With the growing public support and trust in her government a few weeks, or early months of her reign, coupled with some positive developments emerging from her engagements with the international community leading to some donors aid resumption to Malawi, the political environment was conducive for Banda to succeed – that is by beginning to fulfil the public expectations of her government – throughout the remaining term of Mutharika. 20 months in office would, therefore, be enough time for a leader to register some remarkable strides in development. It is against such a background that Centre for Human Rights and Rehabilitation (CHRR) under its governance and human rights programme objectively assesses President Joyce Banda’s 20 months in office.
CAMA’s demonstrations and Malawi’s ‘historical’ attendance and submission of human rights report at 53rd session of the African Commission on Human and People’s Rights, a positive development from JB’s regime;
We at Centre for Human Rights and Rehabilitation (CHRR) recognise that the 20 months of Joyce Banda at the helm of government Malawi has registered some notable achievements in the arena of human rights, rule of law and good governance.
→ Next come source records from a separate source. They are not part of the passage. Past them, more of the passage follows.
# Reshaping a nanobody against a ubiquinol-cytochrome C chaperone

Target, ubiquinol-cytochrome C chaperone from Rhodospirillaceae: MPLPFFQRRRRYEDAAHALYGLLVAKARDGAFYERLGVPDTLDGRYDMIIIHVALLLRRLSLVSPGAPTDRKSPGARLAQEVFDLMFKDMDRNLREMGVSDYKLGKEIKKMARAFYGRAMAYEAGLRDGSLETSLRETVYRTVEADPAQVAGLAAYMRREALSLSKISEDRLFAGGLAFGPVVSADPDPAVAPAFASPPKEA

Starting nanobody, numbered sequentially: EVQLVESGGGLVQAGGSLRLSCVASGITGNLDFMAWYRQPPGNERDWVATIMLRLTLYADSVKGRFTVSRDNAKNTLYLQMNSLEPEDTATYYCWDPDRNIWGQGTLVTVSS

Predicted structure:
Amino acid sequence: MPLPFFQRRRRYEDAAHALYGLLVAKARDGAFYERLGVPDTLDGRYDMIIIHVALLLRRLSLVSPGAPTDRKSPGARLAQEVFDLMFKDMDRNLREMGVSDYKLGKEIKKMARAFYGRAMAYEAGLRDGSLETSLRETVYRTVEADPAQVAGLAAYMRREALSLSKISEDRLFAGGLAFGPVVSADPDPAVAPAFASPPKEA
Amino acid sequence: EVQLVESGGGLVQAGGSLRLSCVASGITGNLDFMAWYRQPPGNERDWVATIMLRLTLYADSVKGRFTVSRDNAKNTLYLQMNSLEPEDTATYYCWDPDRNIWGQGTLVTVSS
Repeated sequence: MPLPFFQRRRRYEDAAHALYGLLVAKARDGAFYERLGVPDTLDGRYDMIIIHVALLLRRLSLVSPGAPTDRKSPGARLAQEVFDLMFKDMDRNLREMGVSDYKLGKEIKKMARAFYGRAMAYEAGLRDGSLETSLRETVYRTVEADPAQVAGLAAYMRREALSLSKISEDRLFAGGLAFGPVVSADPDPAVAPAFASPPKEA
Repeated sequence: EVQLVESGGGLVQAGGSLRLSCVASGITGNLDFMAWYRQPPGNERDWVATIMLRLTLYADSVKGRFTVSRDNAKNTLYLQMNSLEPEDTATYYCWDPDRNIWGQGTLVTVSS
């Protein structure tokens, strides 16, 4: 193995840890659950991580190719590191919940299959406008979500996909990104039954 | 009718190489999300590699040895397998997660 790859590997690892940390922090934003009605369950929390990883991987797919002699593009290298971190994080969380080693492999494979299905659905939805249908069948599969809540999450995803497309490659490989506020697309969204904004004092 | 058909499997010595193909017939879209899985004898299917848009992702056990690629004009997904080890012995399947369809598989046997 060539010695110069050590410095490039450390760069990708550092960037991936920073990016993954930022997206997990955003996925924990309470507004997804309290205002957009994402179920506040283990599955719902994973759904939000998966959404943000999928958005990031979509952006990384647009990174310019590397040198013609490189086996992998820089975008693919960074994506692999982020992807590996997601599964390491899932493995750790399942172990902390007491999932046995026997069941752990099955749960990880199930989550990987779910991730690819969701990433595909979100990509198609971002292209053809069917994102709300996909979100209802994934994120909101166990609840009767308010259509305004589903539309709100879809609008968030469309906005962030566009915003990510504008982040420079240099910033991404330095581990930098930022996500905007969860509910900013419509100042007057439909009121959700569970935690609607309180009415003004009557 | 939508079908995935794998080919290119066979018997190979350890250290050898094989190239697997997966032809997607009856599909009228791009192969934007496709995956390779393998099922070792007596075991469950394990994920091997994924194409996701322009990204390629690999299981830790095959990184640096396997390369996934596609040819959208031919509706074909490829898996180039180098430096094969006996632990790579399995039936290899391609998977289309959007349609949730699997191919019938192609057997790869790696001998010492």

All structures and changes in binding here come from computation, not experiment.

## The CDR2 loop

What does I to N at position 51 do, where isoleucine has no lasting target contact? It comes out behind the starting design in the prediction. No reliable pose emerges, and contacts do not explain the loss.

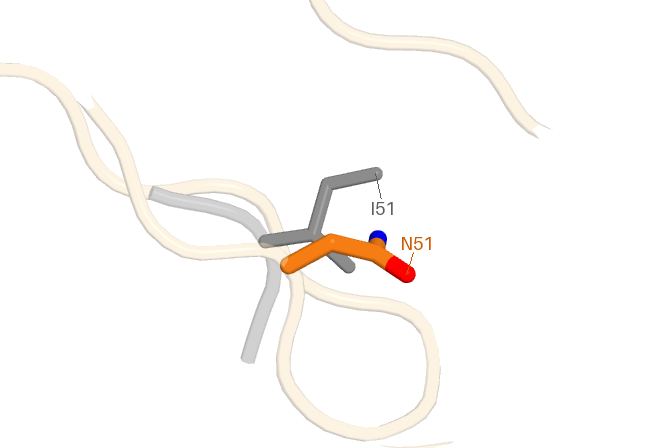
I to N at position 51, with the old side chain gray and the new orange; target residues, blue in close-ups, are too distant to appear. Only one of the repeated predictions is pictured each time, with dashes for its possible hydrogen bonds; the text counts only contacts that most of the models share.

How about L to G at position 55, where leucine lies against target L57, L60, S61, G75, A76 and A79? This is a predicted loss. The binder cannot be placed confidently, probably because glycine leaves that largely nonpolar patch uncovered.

Unlike during Mutharika’s regime where those with intentions to demonstrate against the oppressive rule were intimidated and the actual demonstrations marred with violence, the 20 months of Joyce Banda in office saw the Consumers Association of Malawi (CAMA), under the leadership of activist John Kapito, peacefully holding at least 2 demonstrations in the major cities of Malawi. The Malawi Police Service professionally managed to handle the situation. All this to the credit of Joyce Banda’s administration.
The Joyce Banda’s regime attendance at the 53rd session of the African Commission on Human and People’s Rights which was held in Banjul, Gambia in April 2013 was another remarkable step towards its respect and commitment of human rights as enshrined in both local and international statutes. This was the first time, over years, Malawi Government attended such an important forum, and this was after CHRR, enjoying its observer status at African Commission, had made a series of calls to Malawi government, using both local and international forums, to start attending the forums and submit its reports. Joyce Banda’s regime subsequent submission of its human rights report to the African Commission on Human and People’s Rights was another commendable development. We at CHRR cannot help but applaud the President for taking such a bold and democratic path, and hope that this will not be an ‘end’ in itself but rather a continued government’s respect for the existing local and international human rights instruments and statues.
JB’S Contact and Dialogue Approach on Lake Malawi Dispute a great milestone towards sustainable national and international unity and peace; A call not to compromise our foreign policy
We at CHRR commend the contact and dialogue approach that Joyce Banda’s administration has all along taken since the issue of Lake Malawi dispute with neighbouring Tanzania resurfaced a couple of months ago. By engaging the Tanzanian counterparts through the various international and local platforms as well as leaders of the opposition, civil society, media and clergy in the country, President Joyce Banda has demonstrated complete maturity and commitment towards resolving the issue in the general interest of all Malawians irrespective of their political divide. We at CHRR candidly hold that taking such a stance does not in any way smack of cowardice or “weak leadership” on the part of government but rather boldness, rationality, soberness and respect of both the domestic and international protocols and statues.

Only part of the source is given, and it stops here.